林愛貞昨晚回來受了寒,發起燒來,祝余叫她今天別去擺攤了,反正鹿鳴全校都放假,也沒什麼客流。可今天一早還沒六點,她就收拾好出門了,祝余半夢半醒聽到她在耳邊囑咐,讓他送他爸去醫院透析。
他去公交站坐車,站牌前的椅子有些臟,祝余站在路沿,垂著眼等車出神。
忽然有人湊到他眼前,低低地“喂”了一聲。
嚇得他整顆心都橫跳了一拍,倉促間抬起頭,看見簡希含笑的眼睛。
簡希嘴里含著根棒棒糖,騎著白色的小電驢,她好像是不怕冷的,又只穿一件藍白色的外套,牛仔褲,帆布鞋,背上是個神奇寶貝球款式的貓包,特別青春休閑。
“簡希?”他四處看了一眼,“你去哪啊?”
“給貓驅蟲。”她將貓包背到身前來,滑開了拉鏈,大方展示,“這是我的貓。”
是只雙色布偶貓,寶藍色的眼睛大而圓潤,皮毛雪白柔滑,布偶貓比較親人,抬頭看他時都有股子嬌憨的優雅。

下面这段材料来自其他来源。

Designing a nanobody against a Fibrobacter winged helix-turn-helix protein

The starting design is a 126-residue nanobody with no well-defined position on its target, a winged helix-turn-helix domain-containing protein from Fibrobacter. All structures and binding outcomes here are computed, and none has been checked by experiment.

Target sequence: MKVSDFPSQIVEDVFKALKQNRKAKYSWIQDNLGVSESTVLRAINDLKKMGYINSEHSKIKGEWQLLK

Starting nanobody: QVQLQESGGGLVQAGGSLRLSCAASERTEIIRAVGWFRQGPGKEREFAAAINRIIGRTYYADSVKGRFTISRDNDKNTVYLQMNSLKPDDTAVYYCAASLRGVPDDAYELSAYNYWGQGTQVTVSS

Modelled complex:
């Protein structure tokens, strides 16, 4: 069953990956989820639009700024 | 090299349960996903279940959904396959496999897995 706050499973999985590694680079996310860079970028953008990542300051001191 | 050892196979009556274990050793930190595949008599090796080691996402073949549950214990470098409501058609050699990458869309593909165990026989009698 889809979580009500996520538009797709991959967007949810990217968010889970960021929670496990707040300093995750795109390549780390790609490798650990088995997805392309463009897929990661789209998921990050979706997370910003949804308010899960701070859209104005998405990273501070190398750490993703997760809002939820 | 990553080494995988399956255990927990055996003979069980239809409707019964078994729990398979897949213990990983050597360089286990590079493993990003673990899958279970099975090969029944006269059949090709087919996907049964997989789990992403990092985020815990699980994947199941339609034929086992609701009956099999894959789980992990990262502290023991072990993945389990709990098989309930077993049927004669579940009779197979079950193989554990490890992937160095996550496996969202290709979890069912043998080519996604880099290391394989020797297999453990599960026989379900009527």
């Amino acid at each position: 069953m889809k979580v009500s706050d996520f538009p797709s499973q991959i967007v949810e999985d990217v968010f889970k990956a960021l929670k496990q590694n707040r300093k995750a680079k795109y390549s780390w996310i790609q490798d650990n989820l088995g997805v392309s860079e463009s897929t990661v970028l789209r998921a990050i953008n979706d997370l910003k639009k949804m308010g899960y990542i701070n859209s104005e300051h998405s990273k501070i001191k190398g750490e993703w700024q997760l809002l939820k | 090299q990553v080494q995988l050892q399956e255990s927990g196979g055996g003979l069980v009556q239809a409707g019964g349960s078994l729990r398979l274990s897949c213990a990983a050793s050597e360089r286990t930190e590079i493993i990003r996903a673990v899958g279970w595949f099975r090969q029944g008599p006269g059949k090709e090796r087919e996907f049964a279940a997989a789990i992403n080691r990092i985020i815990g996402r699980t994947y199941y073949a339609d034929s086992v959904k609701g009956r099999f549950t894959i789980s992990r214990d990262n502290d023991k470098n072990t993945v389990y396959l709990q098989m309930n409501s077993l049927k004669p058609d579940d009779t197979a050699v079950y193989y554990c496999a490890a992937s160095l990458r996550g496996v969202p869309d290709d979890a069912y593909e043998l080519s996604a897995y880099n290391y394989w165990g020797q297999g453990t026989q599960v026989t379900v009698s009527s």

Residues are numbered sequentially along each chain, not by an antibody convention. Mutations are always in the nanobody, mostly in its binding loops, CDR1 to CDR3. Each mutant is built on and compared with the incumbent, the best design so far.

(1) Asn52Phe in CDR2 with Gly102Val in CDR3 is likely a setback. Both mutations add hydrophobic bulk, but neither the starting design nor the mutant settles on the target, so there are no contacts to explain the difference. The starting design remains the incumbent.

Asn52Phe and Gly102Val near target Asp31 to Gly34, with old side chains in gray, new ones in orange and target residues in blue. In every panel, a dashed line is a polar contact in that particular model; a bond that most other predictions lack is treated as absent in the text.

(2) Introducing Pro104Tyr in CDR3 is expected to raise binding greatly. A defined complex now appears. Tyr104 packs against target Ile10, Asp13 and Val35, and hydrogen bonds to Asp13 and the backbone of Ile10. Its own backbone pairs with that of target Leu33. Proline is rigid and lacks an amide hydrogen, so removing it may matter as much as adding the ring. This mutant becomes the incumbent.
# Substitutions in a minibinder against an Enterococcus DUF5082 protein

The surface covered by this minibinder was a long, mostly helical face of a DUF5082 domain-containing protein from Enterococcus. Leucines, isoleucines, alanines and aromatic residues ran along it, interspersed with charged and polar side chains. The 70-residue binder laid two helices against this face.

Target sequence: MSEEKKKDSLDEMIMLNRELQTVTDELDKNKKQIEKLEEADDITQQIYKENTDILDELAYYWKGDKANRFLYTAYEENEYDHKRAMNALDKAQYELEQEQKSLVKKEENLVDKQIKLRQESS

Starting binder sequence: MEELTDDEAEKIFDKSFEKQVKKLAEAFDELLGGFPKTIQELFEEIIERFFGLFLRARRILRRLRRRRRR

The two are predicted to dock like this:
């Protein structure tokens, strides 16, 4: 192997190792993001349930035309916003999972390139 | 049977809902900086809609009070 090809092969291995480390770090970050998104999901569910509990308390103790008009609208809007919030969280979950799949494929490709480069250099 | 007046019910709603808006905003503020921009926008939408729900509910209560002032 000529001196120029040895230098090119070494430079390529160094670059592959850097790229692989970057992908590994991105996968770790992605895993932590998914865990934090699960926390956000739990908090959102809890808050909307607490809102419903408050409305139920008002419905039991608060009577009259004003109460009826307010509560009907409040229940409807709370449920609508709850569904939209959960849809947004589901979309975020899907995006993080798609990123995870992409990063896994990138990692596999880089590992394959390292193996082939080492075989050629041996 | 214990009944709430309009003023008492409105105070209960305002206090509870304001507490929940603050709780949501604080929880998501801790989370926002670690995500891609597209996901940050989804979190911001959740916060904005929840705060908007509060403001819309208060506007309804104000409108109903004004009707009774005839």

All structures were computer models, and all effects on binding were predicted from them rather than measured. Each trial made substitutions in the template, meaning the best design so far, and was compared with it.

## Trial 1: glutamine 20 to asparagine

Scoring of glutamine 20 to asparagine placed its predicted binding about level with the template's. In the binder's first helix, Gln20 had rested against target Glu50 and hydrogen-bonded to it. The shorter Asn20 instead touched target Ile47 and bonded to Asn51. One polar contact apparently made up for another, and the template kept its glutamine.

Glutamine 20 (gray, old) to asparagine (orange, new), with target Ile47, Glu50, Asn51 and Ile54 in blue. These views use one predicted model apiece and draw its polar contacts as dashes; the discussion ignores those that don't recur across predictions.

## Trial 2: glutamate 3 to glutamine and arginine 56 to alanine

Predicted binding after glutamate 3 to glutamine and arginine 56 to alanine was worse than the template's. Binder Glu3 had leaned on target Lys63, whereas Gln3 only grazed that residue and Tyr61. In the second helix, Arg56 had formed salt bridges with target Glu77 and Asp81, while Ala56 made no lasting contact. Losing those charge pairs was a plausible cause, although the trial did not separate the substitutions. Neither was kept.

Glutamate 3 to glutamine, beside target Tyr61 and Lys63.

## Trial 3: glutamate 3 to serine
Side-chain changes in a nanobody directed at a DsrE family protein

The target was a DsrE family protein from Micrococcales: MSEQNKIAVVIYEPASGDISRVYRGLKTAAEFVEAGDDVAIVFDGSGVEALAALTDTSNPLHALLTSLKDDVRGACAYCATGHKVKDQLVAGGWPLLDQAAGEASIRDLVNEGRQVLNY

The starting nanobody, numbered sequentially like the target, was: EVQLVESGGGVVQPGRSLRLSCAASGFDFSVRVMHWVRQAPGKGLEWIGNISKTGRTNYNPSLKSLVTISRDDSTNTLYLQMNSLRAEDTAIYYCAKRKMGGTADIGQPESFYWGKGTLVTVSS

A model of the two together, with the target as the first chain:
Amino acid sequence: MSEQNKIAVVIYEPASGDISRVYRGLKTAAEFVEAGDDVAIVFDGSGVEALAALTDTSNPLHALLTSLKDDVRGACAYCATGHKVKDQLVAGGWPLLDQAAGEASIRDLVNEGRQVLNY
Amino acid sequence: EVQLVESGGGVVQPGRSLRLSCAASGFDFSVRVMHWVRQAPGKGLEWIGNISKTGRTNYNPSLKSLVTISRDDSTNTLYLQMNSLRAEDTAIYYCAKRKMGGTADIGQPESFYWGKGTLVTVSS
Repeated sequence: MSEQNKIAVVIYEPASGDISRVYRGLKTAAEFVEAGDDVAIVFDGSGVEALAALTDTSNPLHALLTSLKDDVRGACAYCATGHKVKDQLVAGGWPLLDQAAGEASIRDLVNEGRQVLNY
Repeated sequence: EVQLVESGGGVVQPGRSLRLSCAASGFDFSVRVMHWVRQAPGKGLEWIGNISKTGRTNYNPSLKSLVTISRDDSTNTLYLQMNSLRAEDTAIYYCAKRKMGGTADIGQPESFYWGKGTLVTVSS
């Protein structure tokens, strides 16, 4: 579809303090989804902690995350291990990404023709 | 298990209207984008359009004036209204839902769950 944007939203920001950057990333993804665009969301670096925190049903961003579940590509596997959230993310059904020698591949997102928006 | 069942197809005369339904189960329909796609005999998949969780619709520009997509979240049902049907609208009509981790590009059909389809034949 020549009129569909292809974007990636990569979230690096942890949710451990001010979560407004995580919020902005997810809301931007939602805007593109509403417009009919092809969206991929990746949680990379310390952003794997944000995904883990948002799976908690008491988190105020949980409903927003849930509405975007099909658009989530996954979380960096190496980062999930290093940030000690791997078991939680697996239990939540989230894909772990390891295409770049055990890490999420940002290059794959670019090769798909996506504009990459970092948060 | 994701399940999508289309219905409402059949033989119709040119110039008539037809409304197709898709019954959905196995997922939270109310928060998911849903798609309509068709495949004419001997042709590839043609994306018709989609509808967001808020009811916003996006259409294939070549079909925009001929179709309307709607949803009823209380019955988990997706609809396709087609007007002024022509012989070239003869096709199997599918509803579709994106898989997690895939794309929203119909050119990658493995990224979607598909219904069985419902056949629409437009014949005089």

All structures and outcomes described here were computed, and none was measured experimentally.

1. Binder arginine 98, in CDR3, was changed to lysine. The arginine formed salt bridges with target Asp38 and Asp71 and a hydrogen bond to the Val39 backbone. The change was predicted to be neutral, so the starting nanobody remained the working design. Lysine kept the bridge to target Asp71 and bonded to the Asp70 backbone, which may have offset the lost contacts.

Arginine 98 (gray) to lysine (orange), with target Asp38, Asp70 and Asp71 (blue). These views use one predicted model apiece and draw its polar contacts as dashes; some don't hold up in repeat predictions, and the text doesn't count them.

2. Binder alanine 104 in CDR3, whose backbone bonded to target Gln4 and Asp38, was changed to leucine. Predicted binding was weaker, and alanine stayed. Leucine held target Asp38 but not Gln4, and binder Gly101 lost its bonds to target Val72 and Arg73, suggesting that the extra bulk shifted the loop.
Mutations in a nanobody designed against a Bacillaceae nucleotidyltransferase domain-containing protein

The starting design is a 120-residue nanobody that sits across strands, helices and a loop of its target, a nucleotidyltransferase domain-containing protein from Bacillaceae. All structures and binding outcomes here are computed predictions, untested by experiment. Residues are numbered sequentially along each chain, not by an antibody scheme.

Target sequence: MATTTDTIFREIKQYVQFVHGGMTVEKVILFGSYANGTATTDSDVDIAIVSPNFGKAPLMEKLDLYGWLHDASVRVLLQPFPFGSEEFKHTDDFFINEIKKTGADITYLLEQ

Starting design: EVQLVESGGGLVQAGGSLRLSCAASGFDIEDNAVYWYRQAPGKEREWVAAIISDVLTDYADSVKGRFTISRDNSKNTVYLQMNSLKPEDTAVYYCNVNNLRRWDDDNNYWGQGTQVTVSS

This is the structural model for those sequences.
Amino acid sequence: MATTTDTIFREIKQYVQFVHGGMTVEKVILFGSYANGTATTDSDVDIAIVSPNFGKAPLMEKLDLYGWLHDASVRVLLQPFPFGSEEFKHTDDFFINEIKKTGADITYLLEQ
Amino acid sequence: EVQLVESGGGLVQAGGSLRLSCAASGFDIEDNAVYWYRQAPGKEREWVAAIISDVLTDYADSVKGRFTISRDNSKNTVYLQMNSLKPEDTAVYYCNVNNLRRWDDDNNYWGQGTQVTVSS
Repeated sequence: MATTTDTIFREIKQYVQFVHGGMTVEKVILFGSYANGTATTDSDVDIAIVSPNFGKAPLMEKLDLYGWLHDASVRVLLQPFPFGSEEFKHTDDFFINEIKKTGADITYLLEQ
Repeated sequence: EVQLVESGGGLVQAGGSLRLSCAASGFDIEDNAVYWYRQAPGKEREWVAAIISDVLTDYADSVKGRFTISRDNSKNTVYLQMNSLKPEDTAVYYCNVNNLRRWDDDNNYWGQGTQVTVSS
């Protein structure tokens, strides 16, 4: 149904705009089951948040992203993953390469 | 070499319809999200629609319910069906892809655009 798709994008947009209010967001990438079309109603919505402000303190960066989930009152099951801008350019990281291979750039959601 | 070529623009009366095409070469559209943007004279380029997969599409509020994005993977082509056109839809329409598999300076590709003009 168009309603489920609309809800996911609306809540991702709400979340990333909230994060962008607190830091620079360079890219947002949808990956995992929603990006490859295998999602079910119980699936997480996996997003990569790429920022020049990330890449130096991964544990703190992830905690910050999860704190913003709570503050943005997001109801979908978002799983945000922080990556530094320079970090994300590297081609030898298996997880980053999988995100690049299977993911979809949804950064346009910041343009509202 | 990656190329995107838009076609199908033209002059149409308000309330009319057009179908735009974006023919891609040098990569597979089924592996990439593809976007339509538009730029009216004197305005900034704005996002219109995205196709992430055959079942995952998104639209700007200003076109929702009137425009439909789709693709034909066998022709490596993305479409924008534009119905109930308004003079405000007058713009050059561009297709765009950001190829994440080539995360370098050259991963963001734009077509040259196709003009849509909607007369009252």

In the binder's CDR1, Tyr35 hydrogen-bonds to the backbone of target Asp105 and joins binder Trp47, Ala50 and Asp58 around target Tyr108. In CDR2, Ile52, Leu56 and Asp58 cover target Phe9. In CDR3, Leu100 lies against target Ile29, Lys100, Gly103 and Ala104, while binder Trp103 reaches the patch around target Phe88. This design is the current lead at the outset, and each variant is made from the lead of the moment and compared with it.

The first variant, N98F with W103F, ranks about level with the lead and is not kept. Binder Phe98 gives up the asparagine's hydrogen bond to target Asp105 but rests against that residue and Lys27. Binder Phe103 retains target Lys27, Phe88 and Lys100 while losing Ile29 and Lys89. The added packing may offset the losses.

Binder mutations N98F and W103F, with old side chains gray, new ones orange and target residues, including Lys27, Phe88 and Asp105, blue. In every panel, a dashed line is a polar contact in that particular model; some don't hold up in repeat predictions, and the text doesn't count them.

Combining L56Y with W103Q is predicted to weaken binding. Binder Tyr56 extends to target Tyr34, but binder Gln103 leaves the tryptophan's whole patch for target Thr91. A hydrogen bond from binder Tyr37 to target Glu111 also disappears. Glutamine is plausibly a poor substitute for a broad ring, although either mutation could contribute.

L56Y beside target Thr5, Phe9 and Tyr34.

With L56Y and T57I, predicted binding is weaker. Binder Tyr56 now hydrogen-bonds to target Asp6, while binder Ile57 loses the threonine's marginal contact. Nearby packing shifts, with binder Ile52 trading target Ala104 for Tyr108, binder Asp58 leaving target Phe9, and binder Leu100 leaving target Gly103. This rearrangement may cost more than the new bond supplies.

祝余小時候撿過一只流浪貓,養了一陣子,見了這麼漂亮的貓不免心生喜愛,“好可愛,叫什麼名字啊?”
“叫狗子。”
……
簡希問他,“去哪班長?我送你?”
“順路嗎?”
“地球是圓的,到哪都順路。”
祝余還在躊躇。
她直接把頭盔摘了,利落地扣在祝余頭上,下巴一揚,已經目視前方,很有說一不二的派頭,“上來。”
祝余連忙扣好了系扣,跨了上去,說了地點。
簡希開得又穩又快,一路上平順微風很愜意。
祝余有些佩服,想起什麼來,“騎電動車是不是有規定年齡啊?”
“十六歲。”
祝余驚訝,“你十六歲了?”
“當然沒有。”
……
祝余陡然覺得小電驢顛簸了起來,手都不知道往哪放,只好抓緊了自己的褲子。
忽然聽見簡希在前面很輕地笑了一聲,“怕什麼?不是把頭盔給你戴了嗎?”
祝余說,“我沒怕。”
“哦,冤枉你了。”她又笑起來,輕快而散漫地,從肩上丟了一顆糖過來,祝余險些沒接住,聽到她說,“賠罪。”
是顆水果味的棒棒糖,祝余握在手里,“謝謝。”
目的地離醫院不算太遠,十多分鐘就到了,祝余從小電驢上下來,把頭盔取下來給她。
又說,“謝謝。”
他年歲小,生長期也晚,現下還沒有簡希高。又笑起來,眉眼兩彎,是他常用的那種笑。
簡希一條長腿支著地,扣上頭盔,又把貓包背到身后,看他良久,忽然說,“班長,你笑得好假哦。”
祝余愣了一下,眼梢上挑著,還是笑著看她。
簡希不甚在意地聳肩,“不過真好看,假的也好看。”
她說完就直接發動,“走了。”
騎著小電驢從祝余面前風也似的走了,匯進來往的車流里,細碎短發被迎面的風吹得后拂,露出清麗干凈的臉龐,很恣意自由的樣子。
笑得很假嗎?
祝余不自覺笑了一笑。
是不是嘴角抿得太緊了,顯得太刻意?
他又放松嘴角笑了笑。
難道眼睛笑得不深,太敷衍了?
來回笑了好幾次,臉都有些發僵,才發現對面有個挎著編織籃的老太太一直神情古怪地盯著他,似乎懷疑他鬼上身了。
祝余咳了一聲,裝作若無其事地走了。
第十二章 能加個微信嗎?
是個公園,不大,植被豐富,春夏時草木繁茂,常綠林冬天也不凋,還是一派充滿蕭瑟的綠意。
他在老地方找到了林愛貞,“媽。”
鹿鳴校區偏,沒有學生幾乎就沒有客流,多數時候鹿鳴放假,她就會來這。不像鹿鳴那兒是出了攤位費的,這是偷摸著來擺的,要躲城管,所幸城管不常來這,倒也安全。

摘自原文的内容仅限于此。